[Records from a dataset]
··········

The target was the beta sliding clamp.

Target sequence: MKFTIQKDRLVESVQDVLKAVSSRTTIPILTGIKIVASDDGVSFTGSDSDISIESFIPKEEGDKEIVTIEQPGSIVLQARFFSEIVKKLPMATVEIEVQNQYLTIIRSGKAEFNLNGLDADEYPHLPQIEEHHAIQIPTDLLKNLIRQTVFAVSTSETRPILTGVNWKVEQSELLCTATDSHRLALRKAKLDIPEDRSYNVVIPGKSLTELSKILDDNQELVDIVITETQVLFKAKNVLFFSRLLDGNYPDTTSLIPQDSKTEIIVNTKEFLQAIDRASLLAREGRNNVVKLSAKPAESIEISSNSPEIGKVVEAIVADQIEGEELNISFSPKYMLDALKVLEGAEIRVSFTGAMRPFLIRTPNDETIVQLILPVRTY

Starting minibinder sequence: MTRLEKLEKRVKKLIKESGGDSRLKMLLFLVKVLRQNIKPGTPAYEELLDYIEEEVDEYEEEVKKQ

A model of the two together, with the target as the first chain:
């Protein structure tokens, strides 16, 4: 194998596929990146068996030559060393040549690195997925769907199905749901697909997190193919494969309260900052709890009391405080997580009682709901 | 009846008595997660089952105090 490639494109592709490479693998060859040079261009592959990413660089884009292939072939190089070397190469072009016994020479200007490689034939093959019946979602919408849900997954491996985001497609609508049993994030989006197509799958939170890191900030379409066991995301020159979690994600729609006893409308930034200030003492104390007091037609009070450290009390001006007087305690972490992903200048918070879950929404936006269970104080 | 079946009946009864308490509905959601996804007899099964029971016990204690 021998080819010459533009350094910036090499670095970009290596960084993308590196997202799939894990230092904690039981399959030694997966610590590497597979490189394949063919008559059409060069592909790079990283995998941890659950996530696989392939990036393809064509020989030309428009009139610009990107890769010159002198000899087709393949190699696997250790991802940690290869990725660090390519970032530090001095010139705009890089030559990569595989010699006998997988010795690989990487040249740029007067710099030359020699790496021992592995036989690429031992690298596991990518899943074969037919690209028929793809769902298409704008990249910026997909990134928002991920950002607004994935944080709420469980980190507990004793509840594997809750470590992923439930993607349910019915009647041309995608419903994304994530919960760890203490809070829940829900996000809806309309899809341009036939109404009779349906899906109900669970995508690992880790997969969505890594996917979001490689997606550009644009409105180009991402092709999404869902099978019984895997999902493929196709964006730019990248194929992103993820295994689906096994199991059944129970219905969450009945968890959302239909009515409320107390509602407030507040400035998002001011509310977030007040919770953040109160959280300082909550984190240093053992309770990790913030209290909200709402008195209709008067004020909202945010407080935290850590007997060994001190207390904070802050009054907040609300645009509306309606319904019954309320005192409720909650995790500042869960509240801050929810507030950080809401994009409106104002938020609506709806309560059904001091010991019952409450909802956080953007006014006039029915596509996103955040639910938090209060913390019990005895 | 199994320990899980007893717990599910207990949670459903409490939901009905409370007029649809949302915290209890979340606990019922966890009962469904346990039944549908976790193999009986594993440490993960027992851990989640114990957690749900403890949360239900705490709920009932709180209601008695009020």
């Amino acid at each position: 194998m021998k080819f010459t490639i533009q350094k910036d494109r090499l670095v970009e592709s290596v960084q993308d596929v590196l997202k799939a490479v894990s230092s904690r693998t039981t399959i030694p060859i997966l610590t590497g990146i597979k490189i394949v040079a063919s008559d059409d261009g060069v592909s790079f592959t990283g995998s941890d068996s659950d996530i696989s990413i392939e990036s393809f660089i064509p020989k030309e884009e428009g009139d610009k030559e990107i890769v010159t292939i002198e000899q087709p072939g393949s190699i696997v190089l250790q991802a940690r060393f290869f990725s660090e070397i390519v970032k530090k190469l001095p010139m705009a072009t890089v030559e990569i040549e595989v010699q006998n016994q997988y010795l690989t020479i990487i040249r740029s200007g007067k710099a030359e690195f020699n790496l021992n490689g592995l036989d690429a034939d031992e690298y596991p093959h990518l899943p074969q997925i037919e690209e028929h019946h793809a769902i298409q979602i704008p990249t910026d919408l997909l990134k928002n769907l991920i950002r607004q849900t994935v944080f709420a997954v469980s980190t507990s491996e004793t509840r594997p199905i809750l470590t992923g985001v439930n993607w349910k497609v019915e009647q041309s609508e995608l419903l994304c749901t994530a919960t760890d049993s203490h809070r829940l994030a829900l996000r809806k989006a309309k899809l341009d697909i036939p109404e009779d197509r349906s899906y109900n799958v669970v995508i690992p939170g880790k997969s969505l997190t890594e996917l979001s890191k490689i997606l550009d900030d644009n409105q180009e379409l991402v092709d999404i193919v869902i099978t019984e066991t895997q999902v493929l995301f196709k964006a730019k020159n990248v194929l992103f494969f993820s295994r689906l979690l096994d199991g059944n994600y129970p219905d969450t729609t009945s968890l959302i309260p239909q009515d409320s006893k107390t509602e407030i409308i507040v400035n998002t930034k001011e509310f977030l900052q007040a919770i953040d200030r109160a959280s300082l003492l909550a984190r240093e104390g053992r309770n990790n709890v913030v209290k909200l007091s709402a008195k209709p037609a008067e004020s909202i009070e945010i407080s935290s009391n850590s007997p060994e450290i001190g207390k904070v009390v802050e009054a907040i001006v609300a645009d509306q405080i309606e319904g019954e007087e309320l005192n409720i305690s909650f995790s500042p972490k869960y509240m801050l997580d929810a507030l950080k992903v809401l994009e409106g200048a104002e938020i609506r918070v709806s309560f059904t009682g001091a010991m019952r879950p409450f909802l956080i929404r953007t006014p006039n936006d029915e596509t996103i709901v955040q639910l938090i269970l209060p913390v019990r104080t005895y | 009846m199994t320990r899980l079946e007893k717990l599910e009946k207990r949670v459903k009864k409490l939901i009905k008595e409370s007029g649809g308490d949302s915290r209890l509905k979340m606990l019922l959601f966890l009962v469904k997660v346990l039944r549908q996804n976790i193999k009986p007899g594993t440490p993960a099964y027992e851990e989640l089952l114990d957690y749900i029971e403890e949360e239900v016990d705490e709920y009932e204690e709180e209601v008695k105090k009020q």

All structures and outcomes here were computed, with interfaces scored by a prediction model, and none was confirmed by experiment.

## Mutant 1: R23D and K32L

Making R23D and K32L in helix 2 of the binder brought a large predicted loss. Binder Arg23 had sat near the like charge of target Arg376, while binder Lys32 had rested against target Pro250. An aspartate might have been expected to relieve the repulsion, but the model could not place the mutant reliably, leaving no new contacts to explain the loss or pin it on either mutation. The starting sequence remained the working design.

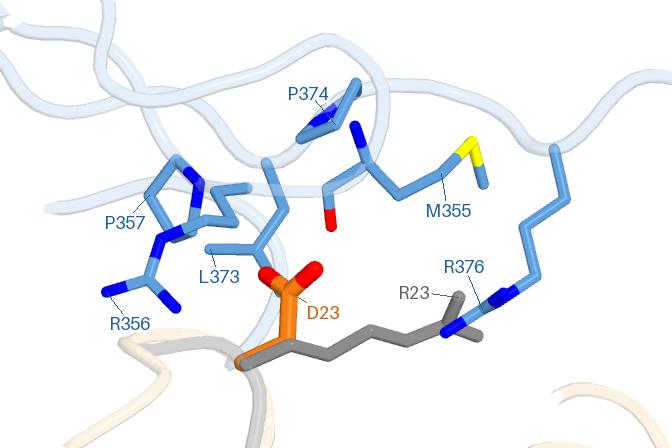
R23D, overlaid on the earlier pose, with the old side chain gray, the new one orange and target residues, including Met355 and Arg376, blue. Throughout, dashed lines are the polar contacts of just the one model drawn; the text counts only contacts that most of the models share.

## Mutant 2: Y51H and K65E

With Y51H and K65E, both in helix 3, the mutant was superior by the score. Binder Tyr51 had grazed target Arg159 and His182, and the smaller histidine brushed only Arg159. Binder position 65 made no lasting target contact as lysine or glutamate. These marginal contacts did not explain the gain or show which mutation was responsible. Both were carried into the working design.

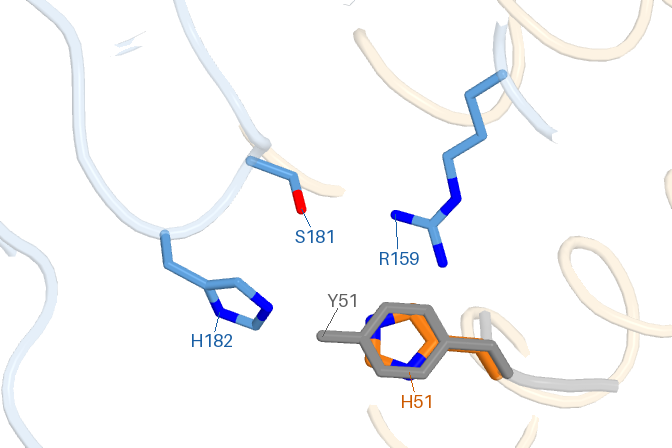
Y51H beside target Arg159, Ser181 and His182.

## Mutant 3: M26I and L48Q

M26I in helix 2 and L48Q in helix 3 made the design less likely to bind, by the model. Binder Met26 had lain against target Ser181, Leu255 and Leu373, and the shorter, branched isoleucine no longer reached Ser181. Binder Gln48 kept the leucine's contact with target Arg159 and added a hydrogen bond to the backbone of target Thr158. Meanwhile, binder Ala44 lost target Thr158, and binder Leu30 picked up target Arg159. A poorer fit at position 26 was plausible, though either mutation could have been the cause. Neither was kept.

··········

_EXERCISE DESCRIPTION:_
Without the pictures, repeat all the records word for word.

_SOLUTION BELOW:_
The target was the beta sliding clamp.

Target sequence: MKFTIQKDRLVESVQDVLKAVSSRTTIPILTGIKIVASDDGVSFTGSDSDISIESFIPKEEGDKEIVTIEQPGSIVLQARFFSEIVKKLPMATVEIEVQNQYLTIIRSGKAEFNLNGLDADEYPHLPQIEEHHAIQIPTDLLKNLIRQTVFAVSTSETRPILTGVNWKVEQSELLCTATDSHRLALRKAKLDIPEDRSYNVVIPGKSLTELSKILDDNQELVDIVITETQVLFKAKNVLFFSRLLDGNYPDTTSLIPQDSKTEIIVNTKEFLQAIDRASLLAREGRNNVVKLSAKPAESIEISSNSPEIGKVVEAIVADQIEGEELNISFSPKYMLDALKVLEGAEIRVSFTGAMRPFLIRTPNDETIVQLILPVRTY

Starting minibinder sequence: MTRLEKLEKRVKKLIKESGGDSRLKMLLFLVKVLRQNIKPGTPAYEELLDYIEEEVDEYEEEVKKQ

A model of the two together, with the target as the first chain:
């Protein structure tokens, strides 16, 4: 194998596929990146068996030559060393040549690195997925769907199905749901697909997190193919494969309260900052709890009391405080997580009682709901 | 009846008595997660089952105090 490639494109592709490479693998060859040079261009592959990413660089884009292939072939190089070397190469072009016994020479200007490689034939093959019946979602919408849900997954491996985001497609609508049993994030989006197509799958939170890191900030379409066991995301020159979690994600729609006893409308930034200030003492104390007091037609009070450290009390001006007087305690972490992903200048918070879950929404936006269970104080 | 079946009946009864308490509905959601996804007899099964029971016990204690 021998080819010459533009350094910036090499670095970009290596960084993308590196997202799939894990230092904690039981399959030694997966610590590497597979490189394949063919008559059409060069592909790079990283995998941890659950996530696989392939990036393809064509020989030309428009009139610009990107890769010159002198000899087709393949190699696997250790991802940690290869990725660090390519970032530090001095010139705009890089030559990569595989010699006998997988010795690989990487040249740029007067710099030359020699790496021992592995036989690429031992690298596991990518899943074969037919690209028929793809769902298409704008990249910026997909990134928002991920950002607004994935944080709420469980980190507990004793509840594997809750470590992923439930993607349910019915009647041309995608419903994304994530919960760890203490809070829940829900996000809806309309899809341009036939109404009779349906899906109900669970995508690992880790997969969505890594996917979001490689997606550009644009409105180009991402092709999404869902099978019984895997999902493929196709964006730019990248194929992103993820295994689906096994199991059944129970219905969450009945968890959302239909009515409320107390509602407030507040400035998002001011509310977030007040919770953040109160959280300082909550984190240093053992309770990790913030209290909200709402008195209709008067004020909202945010407080935290850590007997060994001190207390904070802050009054907040609300645009509306309606319904019954309320005192409720909650995790500042869960509240801050929810507030950080809401994009409106104002938020609506709806309560059904001091010991019952409450909802956080953007006014006039029915596509996103955040639910938090209060913390019990005895 | 199994320990899980007893717990599910207990949670459903409490939901009905409370007029649809949302915290209890979340606990019922966890009962469904346990039944549908976790193999009986594993440490993960027992851990989640114990957690749900403890949360239900705490709920009932709180209601008695009020």
């Amino acid at each position: 194998m021998k080819f010459t490639i533009q350094k910036d494109r090499l670095v970009e592709s290596v960084q993308d596929v590196l997202k799939a490479v894990s230092s904690r693998t039981t399959i030694p060859i997966l610590t590497g990146i597979k490189i394949v040079a063919s008559d059409d261009g060069v592909s790079f592959t990283g995998s941890d068996s659950d996530i696989s990413i392939e990036s393809f660089i064509p020989k030309e884009e428009g009139d610009k030559e990107i890769v010159t292939i002198e000899q087709p072939g393949s190699i696997v190089l250790q991802a940690r060393f290869f990725s660090e070397i390519v970032k530090k190469l001095p010139m705009a072009t890089v030559e990569i040549e595989v010699q006998n016994q997988y010795l690989t020479i990487i040249r740029s200007g007067k710099a030359e690195f020699n790496l021992n490689g592995l036989d690429a034939d031992e690298y596991p093959h990518l899943p074969q997925i037919e690209e028929h019946h793809a769902i298409q979602i704008p990249t910026d919408l997909l990134k928002n769907l991920i950002r607004q849900t994935v944080f709420a997954v469980s980190t507990s491996e004793t509840r594997p199905i809750l470590t992923g985001v439930n993607w349910k497609v019915e009647q041309s609508e995608l419903l994304c749901t994530a919960t760890d049993s203490h809070r829940l994030a829900l996000r809806k989006a309309k899809l341009d697909i036939p109404e009779d197509r349906s899906y109900n799958v669970v995508i690992p939170g880790k997969s969505l997190t890594e996917l979001s890191k490689i997606l550009d900030d644009n409105q180009e379409l991402v092709d999404i193919v869902i099978t019984e066991t895997q999902v493929l995301f196709k964006a730019k020159n990248v194929l992103f494969f993820s295994r689906l979690l096994d199991g059944n994600y129970p219905d969450t729609t009945s968890l959302i309260p239909q009515d409320s006893k107390t509602e407030i409308i507040v400035n998002t930034k001011e509310f977030l900052q007040a919770i953040d200030r109160a959280s300082l003492l909550a984190r240093e104390g053992r309770n990790n709890v913030v209290k909200l007091s709402a008195k209709p037609a008067e004020s909202i009070e945010i407080s935290s009391n850590s007997p060994e450290i001190g207390k904070v009390v802050e009054a907040i001006v609300a645009d509306q405080i309606e319904g019954e007087e309320l005192n409720i305690s909650f995790s500042p972490k869960y509240m801050l997580d929810a507030l950080k992903v809401l994009e409106g200048a104002e938020i609506r918070v709806s309560f059904t009682g001091a010991m019952r879950p409450f909802l956080i929404r953007t006014p006039n936006d029915e596509t996103i709901v955040q639910l938090i269970l209060p913390v019990r104080t005895y | 009846m199994t320990r899980l079946e007893k717990l599910e009946k207990r949670v459903k009864k409490l939901i009905k008595e409370s007029g649809g308490d949302s915290r209890l509905k979340m606990l019922l959601f966890l009962v469904k997660v346990l039944r549908q996804n976790i193999k009986p007899g594993t440490p993960a099964y027992e851990e989640l089952l114990d957690y749900i029971e403890e949360e239900v016990d705490e709920y009932e204690e709180e209601v008695k105090k009020q």

All structures and outcomes here were computed, with interfaces scored by a prediction model, and none was confirmed by experiment.

## Mutant 1: R23D and K32L

Making R23D and K32L in helix 2 of the binder brought a large predicted loss. Binder Arg23 had sat near the like charge of target Arg376, while binder Lys32 had rested against target Pro250. An aspartate might have been expected to relieve the repulsion, but the model could not place the mutant reliably, leaving no new contacts to explain the loss or pin it on either mutation. The starting sequence remained the working design.

R23D, overlaid on the earlier pose, with the old side chain gray, the new one orange and target residues, including Met355 and Arg376, blue. Throughout, dashed lines are the polar contacts of just the one model drawn; the text counts only contacts that most of the models share.

## Mutant 2: Y51H and K65E

With Y51H and K65E, both in helix 3, the mutant was superior by the score. Binder Tyr51 had grazed target Arg159 and His182, and the smaller histidine brushed only Arg159. Binder position 65 made no lasting target contact as lysine or glutamate. These marginal contacts did not explain the gain or show which mutation was responsible. Both were carried into the working design.

Y51H beside target Arg159, Ser181 and His182.

## Mutant 3: M26I and L48Q

M26I in helix 2 and L48Q in helix 3 made the design less likely to bind, by the model. Binder Met26 had lain against target Ser181, Leu255 and Leu373, and the shorter, branched isoleucine no longer reached Ser181. Binder Gln48 kept the leucine's contact with target Arg159 and added a hydrogen bond to the backbone of target Thr158. Meanwhile, binder Ala44 lost target Thr158, and binder Leu30 picked up target Arg159. A poorer fit at position 26 was plausible, though either mutation could have been the cause. Neither was kept.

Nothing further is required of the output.